How AI-powered adaptive design helped Eisai launch Leqembi

Views & Analysis
Dr. Lynn Kramer and Shobha Dhadda at DPHARM 2023 in Boston
Photo by Jonah Comstock

In July, when the FDA approved Eisai and Biogen’s Alzheimer’s drug Leqembi, we noted the historic nature of the news: it’s the first approved Alzheimer's treatment clinically shown to slow disease progression and cognitive and functional decline. But Leqembi is also notable for innovative methods used in an earlier phase of its development.

At DPHARM 2023 in Boston this week, Dr Lynn Kramer, Eisai’s chief clinical officer for Alzheimer’s disease and brain health (ADBH) and Shobha Dhadda, Eisai’s SVP and global head of biostatistics and project operations for ADBH, shared the story of Leqembi’s phase 2 trial, which employed an adaptive, Bayesian design.
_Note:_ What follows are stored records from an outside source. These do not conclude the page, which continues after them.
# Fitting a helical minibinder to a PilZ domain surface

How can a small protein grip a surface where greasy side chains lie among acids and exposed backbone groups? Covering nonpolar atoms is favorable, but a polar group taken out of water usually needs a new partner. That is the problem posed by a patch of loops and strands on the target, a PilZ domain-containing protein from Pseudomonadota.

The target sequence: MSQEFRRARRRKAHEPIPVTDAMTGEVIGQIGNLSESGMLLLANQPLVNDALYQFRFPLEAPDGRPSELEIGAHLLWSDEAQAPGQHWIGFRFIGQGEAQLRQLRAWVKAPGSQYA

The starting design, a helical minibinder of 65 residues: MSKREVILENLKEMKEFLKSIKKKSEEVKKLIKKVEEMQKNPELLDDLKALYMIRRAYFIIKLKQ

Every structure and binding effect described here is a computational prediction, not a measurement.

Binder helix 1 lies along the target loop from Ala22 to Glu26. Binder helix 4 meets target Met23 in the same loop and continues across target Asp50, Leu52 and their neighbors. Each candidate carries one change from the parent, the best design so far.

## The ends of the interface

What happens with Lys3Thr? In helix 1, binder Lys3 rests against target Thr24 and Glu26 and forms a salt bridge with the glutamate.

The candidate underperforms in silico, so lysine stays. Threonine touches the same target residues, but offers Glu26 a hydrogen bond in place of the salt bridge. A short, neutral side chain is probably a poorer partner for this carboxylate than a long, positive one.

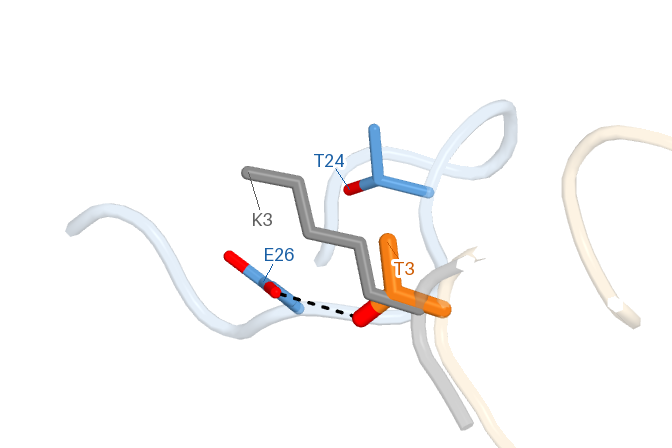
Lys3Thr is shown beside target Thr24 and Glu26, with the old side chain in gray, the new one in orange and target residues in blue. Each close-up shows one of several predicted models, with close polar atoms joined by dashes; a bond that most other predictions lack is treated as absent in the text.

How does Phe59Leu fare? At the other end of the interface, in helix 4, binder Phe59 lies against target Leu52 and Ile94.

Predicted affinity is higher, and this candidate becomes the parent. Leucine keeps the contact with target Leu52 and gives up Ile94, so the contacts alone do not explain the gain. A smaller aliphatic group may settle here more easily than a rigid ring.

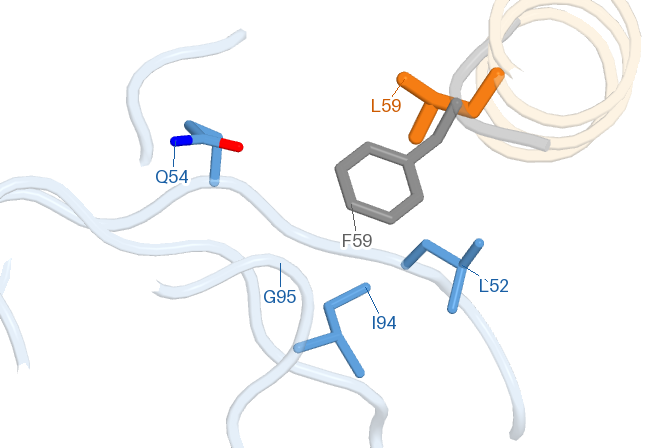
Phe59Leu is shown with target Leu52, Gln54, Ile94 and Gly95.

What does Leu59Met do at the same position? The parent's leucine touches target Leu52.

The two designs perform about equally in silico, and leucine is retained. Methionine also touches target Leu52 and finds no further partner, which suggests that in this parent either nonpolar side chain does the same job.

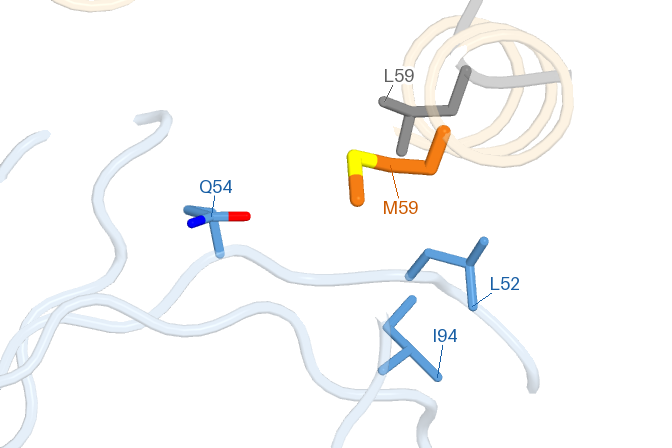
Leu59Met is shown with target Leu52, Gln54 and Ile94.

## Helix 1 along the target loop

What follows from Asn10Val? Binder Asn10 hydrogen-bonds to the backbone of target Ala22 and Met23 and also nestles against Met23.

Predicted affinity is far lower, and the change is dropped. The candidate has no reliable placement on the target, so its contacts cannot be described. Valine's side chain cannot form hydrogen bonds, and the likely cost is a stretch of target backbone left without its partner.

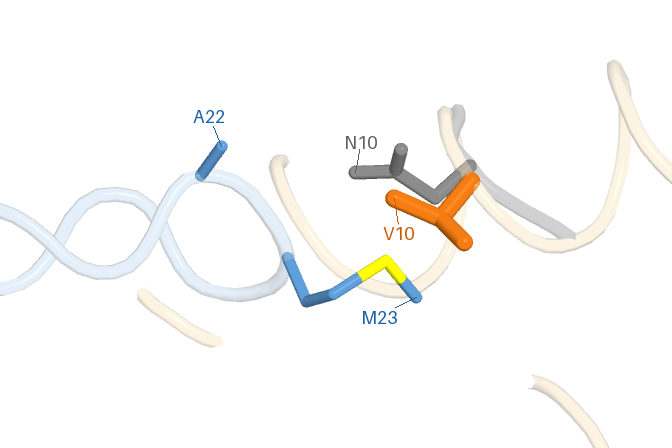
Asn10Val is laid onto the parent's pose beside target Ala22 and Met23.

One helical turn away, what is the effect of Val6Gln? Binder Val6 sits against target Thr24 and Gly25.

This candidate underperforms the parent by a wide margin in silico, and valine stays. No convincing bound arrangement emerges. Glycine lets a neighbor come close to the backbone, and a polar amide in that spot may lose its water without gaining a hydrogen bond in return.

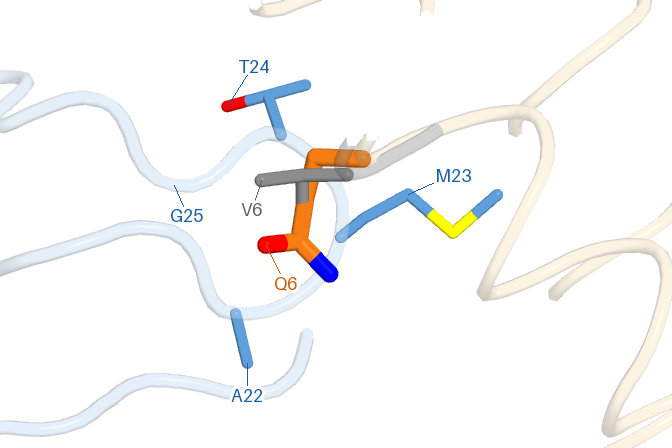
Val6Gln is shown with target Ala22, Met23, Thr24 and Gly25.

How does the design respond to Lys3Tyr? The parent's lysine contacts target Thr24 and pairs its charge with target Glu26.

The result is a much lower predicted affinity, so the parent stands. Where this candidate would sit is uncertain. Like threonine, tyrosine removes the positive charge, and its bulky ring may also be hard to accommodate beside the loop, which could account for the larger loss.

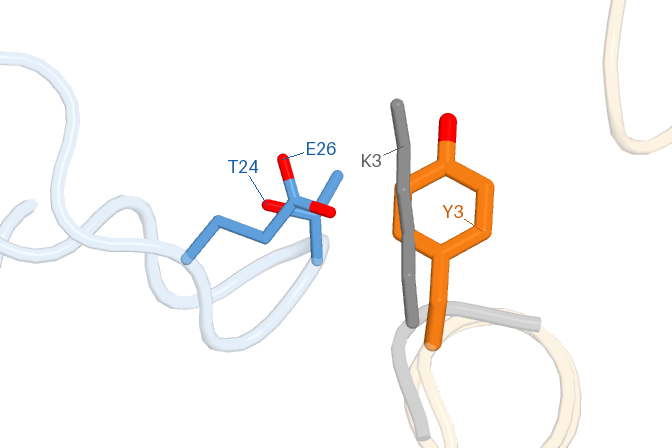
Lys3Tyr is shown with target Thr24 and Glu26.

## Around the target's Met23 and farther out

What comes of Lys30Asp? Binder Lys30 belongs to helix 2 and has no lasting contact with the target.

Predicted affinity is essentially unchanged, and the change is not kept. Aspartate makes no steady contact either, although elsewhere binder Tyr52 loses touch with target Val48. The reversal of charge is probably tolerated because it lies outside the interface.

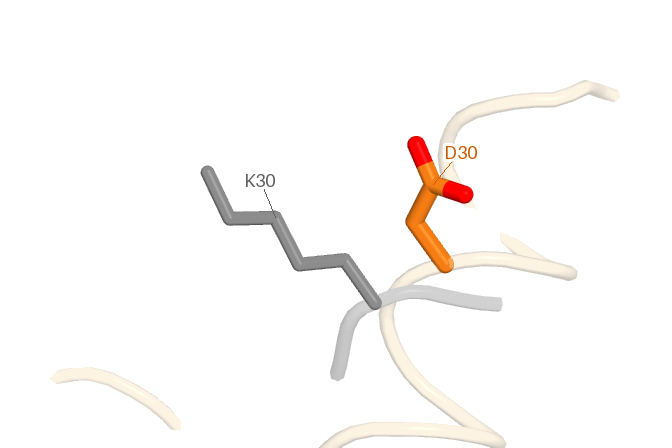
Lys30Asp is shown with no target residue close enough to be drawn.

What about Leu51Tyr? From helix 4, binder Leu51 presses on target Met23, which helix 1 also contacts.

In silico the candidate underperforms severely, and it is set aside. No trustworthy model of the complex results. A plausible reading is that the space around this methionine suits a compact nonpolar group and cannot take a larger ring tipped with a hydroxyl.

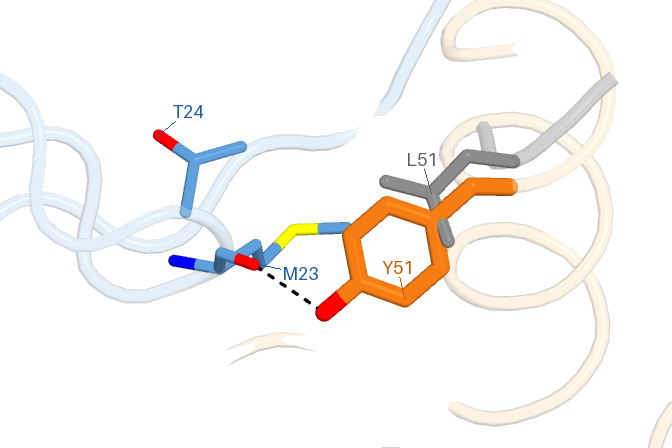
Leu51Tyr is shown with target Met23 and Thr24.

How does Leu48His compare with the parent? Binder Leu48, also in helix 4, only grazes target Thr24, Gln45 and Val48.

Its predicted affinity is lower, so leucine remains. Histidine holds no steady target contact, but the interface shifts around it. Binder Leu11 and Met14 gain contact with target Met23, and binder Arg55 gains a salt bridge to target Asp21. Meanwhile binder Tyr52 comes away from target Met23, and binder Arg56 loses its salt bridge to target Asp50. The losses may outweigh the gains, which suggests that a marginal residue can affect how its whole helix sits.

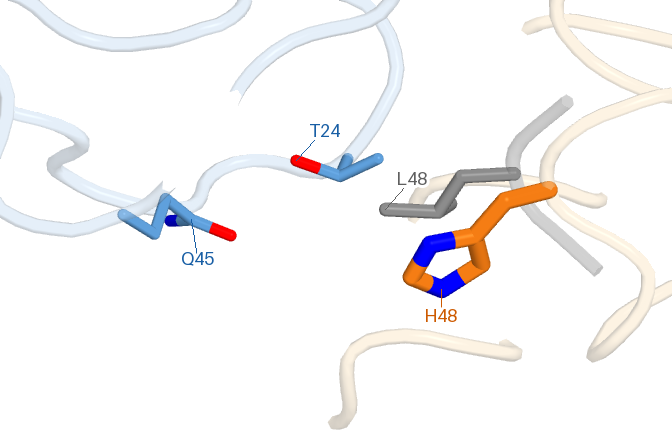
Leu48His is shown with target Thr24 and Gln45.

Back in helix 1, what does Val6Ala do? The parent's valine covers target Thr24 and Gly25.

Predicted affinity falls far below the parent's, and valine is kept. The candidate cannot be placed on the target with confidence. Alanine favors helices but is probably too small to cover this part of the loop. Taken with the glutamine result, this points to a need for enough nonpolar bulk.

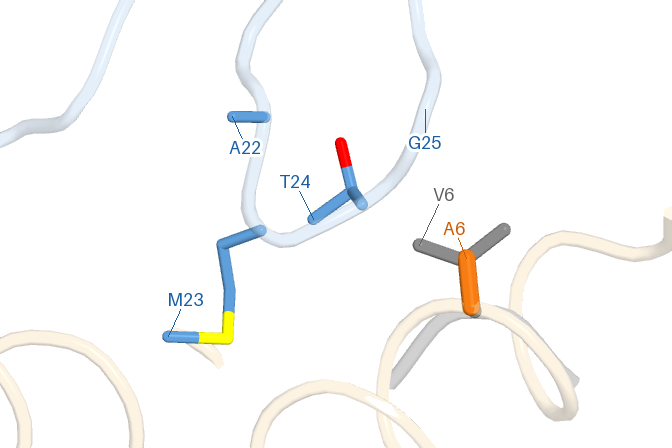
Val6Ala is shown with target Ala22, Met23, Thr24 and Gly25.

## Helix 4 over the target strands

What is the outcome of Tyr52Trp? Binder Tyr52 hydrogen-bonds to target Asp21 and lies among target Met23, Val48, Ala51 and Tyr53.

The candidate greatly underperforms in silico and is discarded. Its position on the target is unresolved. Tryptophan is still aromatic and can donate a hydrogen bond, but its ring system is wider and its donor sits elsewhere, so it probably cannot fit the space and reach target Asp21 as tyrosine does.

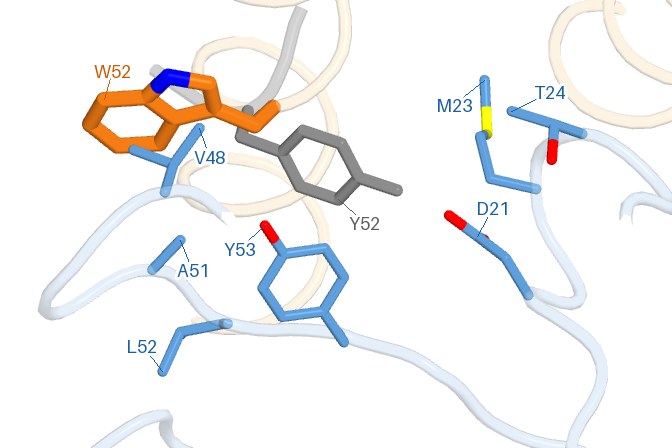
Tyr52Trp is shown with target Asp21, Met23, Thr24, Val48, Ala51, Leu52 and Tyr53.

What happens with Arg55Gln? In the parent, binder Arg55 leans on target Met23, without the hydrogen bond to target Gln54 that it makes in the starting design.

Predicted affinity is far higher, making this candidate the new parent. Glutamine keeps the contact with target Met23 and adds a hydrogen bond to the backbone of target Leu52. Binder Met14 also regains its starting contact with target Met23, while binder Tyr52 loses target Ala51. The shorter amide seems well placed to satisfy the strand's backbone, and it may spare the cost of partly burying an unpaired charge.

Long theorised but only recently implemented with any regularity, adaptive clinical trial designs are those that can be modified as they progress when new information emerges, either from the trial itself or externally.

“When we were starting to design the study around 2012, there was a shift toward early Alzheimer's disease stage. And there were several phase 3 drugs that had failed in the last two decades,” Dhadda said. “So we were very clear that we had to have a strong clinical proof of concept before we could move into a large phase 3 programme. And there were still many unknowns around lecanemab.”

The phase 2 study needed to broadly prove out the drug, as well as answer questions about dosing and duration that would set up the phase 3 trial for success.

“If we had designed a traditional study with five or six dose arms, it would have cost us a lot of money, would have taken a long time, and would have needed at least four times the sample size. So we decided we would try this Bayesian adaptive design and see how that works,” she said.

They used a response adaptive randomisation, which means that rather than determining how many patients would be in each intervention group at the start of the trial, they instead built an algorithm that would change those allocations based on effectiveness data as it came in. In effect, if a dosage was an obvious failure early on, they could stop assigning subjects to it.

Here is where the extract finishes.